RECORDS FOR THE TASK>

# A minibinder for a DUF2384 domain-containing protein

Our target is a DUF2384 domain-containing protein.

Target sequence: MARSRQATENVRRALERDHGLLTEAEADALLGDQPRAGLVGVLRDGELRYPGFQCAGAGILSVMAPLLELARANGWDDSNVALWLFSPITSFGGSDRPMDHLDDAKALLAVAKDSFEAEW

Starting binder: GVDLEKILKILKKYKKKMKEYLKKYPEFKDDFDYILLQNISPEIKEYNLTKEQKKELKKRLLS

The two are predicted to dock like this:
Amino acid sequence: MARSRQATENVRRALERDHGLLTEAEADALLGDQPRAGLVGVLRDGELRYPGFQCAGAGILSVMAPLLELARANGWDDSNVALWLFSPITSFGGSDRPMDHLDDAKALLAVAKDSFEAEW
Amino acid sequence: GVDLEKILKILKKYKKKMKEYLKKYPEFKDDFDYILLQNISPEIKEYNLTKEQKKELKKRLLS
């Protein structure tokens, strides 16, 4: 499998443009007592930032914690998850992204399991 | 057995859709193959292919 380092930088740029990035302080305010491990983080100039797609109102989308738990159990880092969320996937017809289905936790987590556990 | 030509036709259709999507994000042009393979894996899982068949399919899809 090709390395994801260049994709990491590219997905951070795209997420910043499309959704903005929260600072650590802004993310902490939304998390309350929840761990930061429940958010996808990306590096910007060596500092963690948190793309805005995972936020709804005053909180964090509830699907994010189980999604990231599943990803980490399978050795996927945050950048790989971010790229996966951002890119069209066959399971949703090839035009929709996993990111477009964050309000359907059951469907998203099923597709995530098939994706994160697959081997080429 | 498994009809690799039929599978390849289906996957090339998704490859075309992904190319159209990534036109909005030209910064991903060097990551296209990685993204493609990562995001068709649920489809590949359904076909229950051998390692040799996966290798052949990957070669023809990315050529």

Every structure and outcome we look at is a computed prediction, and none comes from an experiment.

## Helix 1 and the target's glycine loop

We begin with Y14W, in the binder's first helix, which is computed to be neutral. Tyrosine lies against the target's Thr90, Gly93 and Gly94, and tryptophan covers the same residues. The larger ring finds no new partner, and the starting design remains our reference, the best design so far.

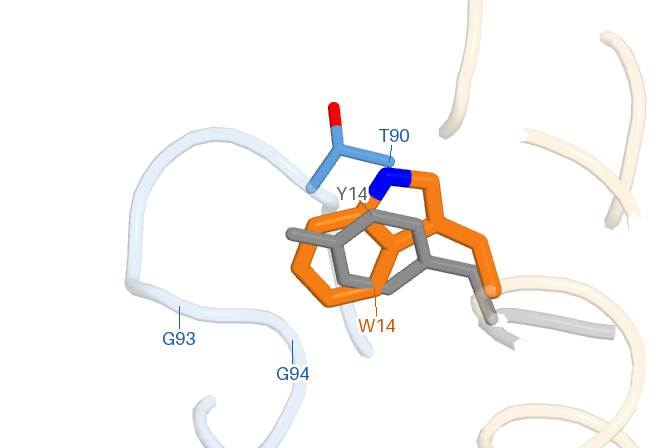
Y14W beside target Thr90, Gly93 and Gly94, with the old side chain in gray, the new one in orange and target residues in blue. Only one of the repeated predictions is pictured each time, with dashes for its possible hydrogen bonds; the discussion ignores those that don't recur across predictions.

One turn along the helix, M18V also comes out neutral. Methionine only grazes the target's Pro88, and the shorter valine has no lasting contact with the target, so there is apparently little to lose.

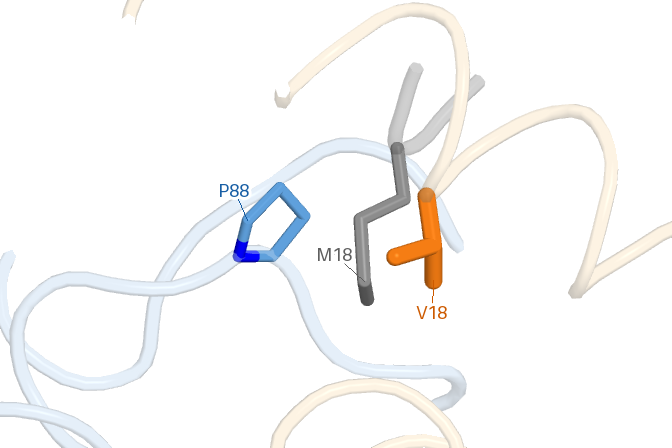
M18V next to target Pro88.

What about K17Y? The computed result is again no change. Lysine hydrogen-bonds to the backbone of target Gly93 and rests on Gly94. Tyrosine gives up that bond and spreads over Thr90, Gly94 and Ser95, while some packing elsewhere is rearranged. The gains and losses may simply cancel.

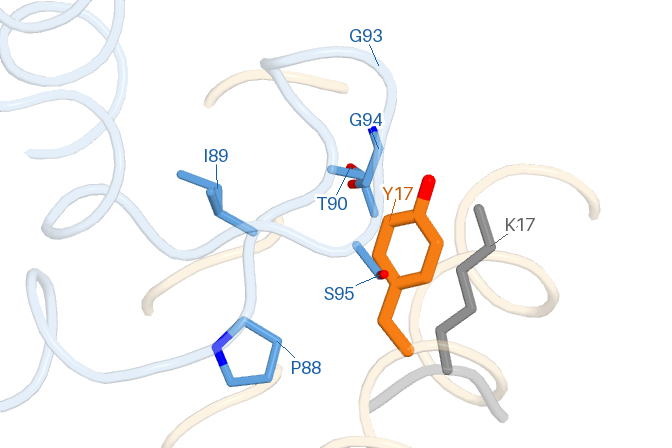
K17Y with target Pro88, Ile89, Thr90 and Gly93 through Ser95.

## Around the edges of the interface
...
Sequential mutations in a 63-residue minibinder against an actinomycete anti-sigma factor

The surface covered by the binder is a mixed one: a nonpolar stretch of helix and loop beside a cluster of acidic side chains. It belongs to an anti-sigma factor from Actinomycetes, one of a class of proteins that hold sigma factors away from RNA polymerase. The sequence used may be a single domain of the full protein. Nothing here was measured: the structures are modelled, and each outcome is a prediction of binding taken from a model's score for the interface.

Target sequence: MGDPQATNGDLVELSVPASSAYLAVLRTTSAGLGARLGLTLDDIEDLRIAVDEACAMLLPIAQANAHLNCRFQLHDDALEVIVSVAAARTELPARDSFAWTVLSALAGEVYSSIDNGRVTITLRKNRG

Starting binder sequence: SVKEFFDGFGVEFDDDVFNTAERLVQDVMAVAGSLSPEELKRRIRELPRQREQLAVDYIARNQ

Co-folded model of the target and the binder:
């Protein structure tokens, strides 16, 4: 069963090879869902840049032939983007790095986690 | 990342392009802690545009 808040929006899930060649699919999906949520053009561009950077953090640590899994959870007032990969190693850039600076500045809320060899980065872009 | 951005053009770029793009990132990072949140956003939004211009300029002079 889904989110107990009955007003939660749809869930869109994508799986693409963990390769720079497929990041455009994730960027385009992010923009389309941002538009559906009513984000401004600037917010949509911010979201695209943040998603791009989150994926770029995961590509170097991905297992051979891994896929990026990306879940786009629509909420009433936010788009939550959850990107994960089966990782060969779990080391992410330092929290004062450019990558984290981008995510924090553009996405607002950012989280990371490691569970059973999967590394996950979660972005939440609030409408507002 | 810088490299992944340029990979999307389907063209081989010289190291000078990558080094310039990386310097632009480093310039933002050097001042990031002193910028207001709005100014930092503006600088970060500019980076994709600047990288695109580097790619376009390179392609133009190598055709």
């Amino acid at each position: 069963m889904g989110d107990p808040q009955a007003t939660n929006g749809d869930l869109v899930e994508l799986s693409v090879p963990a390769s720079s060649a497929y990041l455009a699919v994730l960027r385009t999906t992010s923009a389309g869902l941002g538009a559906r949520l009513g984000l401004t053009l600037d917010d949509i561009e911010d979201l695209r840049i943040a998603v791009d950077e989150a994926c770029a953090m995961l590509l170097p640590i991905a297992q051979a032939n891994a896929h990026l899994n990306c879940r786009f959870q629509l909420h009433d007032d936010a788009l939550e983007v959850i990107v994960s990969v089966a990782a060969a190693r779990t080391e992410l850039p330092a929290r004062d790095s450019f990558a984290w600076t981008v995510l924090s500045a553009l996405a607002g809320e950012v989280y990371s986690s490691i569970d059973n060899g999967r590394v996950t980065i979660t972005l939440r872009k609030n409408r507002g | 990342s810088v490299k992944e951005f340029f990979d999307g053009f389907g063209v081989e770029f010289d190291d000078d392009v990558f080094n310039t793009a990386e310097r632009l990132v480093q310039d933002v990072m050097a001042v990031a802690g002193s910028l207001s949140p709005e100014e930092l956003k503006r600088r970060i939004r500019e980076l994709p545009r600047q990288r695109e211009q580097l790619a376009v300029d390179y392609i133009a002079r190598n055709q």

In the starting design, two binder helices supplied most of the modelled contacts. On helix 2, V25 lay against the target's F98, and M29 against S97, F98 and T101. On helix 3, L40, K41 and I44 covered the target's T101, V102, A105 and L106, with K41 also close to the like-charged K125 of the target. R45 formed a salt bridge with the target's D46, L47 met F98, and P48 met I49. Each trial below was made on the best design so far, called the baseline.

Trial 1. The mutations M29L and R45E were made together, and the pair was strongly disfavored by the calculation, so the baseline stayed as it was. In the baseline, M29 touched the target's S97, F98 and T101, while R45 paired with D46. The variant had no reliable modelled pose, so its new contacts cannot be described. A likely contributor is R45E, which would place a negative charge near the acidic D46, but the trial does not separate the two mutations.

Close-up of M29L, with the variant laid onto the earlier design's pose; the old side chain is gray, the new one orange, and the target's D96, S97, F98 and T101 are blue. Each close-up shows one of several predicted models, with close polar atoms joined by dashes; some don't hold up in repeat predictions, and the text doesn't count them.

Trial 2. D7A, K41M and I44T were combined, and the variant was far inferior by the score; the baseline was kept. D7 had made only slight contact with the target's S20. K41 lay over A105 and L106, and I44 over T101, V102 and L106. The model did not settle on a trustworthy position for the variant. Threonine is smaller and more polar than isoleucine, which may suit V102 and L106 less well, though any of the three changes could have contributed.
--
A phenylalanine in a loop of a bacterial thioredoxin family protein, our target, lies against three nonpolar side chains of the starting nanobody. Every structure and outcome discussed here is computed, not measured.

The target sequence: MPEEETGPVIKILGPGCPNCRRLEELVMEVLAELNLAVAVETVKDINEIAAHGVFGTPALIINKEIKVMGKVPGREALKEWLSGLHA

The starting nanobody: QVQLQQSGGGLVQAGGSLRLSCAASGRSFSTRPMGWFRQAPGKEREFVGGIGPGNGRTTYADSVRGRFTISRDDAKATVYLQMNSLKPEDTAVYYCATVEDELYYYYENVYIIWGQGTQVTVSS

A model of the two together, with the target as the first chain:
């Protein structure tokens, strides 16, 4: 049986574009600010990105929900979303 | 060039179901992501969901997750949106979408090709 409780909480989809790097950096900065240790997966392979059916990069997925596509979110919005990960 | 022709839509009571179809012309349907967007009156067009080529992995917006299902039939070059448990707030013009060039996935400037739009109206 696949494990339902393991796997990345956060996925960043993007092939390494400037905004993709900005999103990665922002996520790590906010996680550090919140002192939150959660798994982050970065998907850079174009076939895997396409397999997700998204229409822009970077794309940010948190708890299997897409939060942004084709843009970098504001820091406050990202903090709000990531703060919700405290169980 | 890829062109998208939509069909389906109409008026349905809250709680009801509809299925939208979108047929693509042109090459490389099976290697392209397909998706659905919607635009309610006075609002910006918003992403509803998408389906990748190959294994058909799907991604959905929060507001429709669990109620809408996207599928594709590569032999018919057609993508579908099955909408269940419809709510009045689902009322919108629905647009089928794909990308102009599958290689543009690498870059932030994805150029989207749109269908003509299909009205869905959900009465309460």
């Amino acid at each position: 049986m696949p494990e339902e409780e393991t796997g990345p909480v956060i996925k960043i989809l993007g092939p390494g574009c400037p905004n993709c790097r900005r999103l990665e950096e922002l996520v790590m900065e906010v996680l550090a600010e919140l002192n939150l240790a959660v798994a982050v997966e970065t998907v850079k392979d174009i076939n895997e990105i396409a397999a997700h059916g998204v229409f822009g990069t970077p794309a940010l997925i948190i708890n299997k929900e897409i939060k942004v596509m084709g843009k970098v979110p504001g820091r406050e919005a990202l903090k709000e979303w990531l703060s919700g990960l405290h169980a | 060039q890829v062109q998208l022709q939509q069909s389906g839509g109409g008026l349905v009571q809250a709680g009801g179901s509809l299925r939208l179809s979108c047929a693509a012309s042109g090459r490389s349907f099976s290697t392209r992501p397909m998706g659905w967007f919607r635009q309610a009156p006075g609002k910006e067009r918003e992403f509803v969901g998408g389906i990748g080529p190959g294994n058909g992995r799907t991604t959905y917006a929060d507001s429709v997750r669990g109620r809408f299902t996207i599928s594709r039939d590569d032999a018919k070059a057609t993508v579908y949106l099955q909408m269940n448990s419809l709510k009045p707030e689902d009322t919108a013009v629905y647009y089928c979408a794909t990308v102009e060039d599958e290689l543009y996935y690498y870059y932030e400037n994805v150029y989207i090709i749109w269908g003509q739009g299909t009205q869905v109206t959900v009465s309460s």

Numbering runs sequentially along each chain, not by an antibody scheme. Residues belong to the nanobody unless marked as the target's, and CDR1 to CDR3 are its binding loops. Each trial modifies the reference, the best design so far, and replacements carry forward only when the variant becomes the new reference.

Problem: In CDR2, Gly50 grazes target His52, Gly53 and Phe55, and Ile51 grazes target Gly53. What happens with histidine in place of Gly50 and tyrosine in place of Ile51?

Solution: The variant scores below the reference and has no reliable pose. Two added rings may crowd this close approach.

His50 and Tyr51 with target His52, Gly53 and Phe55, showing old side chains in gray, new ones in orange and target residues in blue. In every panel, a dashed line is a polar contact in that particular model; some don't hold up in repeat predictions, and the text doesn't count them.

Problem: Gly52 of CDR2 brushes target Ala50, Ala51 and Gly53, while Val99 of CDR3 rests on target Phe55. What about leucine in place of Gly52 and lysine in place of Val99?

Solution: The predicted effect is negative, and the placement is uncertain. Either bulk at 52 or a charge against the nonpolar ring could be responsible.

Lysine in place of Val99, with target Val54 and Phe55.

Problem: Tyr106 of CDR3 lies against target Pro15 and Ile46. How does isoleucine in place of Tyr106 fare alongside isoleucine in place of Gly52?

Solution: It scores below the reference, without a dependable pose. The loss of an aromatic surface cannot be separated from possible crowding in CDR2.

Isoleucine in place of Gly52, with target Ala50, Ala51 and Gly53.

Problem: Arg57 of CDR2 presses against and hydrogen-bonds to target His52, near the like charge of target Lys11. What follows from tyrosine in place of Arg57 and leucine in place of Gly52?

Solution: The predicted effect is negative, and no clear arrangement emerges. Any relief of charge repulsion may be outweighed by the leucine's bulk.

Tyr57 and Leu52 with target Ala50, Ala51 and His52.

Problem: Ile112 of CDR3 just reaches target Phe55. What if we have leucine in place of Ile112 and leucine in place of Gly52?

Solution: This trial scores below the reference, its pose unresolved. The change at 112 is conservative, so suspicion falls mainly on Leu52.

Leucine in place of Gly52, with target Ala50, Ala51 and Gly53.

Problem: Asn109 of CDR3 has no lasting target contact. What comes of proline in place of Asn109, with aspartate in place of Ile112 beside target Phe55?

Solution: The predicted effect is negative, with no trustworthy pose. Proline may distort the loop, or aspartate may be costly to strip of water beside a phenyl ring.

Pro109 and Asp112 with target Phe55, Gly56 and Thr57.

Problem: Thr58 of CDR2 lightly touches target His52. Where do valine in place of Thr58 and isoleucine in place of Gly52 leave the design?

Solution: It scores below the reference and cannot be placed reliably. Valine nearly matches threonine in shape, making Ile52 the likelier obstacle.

EXERCISE OBJECTIVE> As listed above, the lines from the line with "Problem: Thr58 of" to the line with "Solution: It scores below the reference and" are to be echoed exactly, with both ends included and nothing added.

EXERCISE RESPONSE>
Problem: Thr58 of CDR2 lightly touches target His52. Where do valine in place of Thr58 and isoleucine in place of Gly52 leave the design?

Solution: It scores below the reference and cannot be placed reliably. Valine nearly matches threonine in shape, making Ile52 the likelier obstacle.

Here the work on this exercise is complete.